Only one span of the listing below should come back. It runs from the line with "Glutamate 43, in" through the line with "## 2. Positions 19 and 21", and each of its lines must be reproduced exactly.

☆ ☆ ☆

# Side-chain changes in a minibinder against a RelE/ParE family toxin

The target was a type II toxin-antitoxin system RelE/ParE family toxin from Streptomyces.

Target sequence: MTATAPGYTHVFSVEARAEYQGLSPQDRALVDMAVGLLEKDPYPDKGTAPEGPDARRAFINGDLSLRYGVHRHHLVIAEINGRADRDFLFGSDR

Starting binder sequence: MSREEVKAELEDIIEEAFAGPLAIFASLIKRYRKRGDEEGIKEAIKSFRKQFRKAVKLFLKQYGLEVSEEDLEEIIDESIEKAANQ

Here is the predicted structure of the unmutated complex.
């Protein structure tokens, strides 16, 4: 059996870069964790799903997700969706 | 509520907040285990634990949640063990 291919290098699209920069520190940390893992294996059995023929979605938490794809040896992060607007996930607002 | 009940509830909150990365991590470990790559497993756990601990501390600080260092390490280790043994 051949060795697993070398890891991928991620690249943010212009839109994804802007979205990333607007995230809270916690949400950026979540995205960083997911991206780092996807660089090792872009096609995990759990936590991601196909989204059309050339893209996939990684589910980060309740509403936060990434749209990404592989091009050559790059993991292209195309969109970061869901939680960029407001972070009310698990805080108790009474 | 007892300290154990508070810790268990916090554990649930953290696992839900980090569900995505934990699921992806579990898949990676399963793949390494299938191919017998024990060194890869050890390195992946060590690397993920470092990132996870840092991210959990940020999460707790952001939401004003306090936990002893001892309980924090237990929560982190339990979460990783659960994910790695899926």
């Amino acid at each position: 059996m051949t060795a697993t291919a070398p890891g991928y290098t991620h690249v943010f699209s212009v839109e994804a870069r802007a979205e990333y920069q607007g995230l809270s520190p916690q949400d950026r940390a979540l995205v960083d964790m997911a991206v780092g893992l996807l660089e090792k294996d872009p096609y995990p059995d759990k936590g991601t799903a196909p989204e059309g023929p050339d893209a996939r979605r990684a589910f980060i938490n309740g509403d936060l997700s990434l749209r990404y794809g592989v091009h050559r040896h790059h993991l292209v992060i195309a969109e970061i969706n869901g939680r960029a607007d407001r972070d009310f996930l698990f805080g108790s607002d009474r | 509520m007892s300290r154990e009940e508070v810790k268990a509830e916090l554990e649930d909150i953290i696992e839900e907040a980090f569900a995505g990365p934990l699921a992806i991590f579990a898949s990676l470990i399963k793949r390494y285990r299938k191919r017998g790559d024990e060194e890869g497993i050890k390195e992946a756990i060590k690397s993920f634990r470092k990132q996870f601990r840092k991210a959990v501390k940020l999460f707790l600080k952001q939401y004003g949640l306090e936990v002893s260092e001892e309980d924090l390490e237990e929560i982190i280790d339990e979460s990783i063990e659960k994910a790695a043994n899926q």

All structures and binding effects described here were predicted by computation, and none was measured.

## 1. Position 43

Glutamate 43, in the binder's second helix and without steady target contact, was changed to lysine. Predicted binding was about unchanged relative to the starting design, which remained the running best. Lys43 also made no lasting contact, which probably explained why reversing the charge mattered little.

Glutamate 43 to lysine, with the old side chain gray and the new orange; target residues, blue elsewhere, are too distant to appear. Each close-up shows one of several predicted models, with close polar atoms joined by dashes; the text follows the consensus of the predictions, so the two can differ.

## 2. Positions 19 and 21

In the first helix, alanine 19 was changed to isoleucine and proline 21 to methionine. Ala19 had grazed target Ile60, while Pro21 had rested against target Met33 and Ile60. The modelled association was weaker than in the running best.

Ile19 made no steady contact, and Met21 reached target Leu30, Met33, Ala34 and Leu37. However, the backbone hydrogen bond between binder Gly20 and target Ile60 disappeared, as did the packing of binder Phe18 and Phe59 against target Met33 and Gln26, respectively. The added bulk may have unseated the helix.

☆ ☆ ☆

Written solution:
Glutamate 43, in the binder's second helix and without steady target contact, was changed to lysine. Predicted binding was about unchanged relative to the starting design, which remained the running best. Lys43 also made no lasting contact, which probably explained why reversing the charge mattered little.

Glutamate 43 to lysine, with the old side chain gray and the new orange; target residues, blue elsewhere, are too distant to appear. Each close-up shows one of several predicted models, with close polar atoms joined by dashes; the text follows the consensus of the predictions, so the two can differ.

## 2. Positions 19 and 21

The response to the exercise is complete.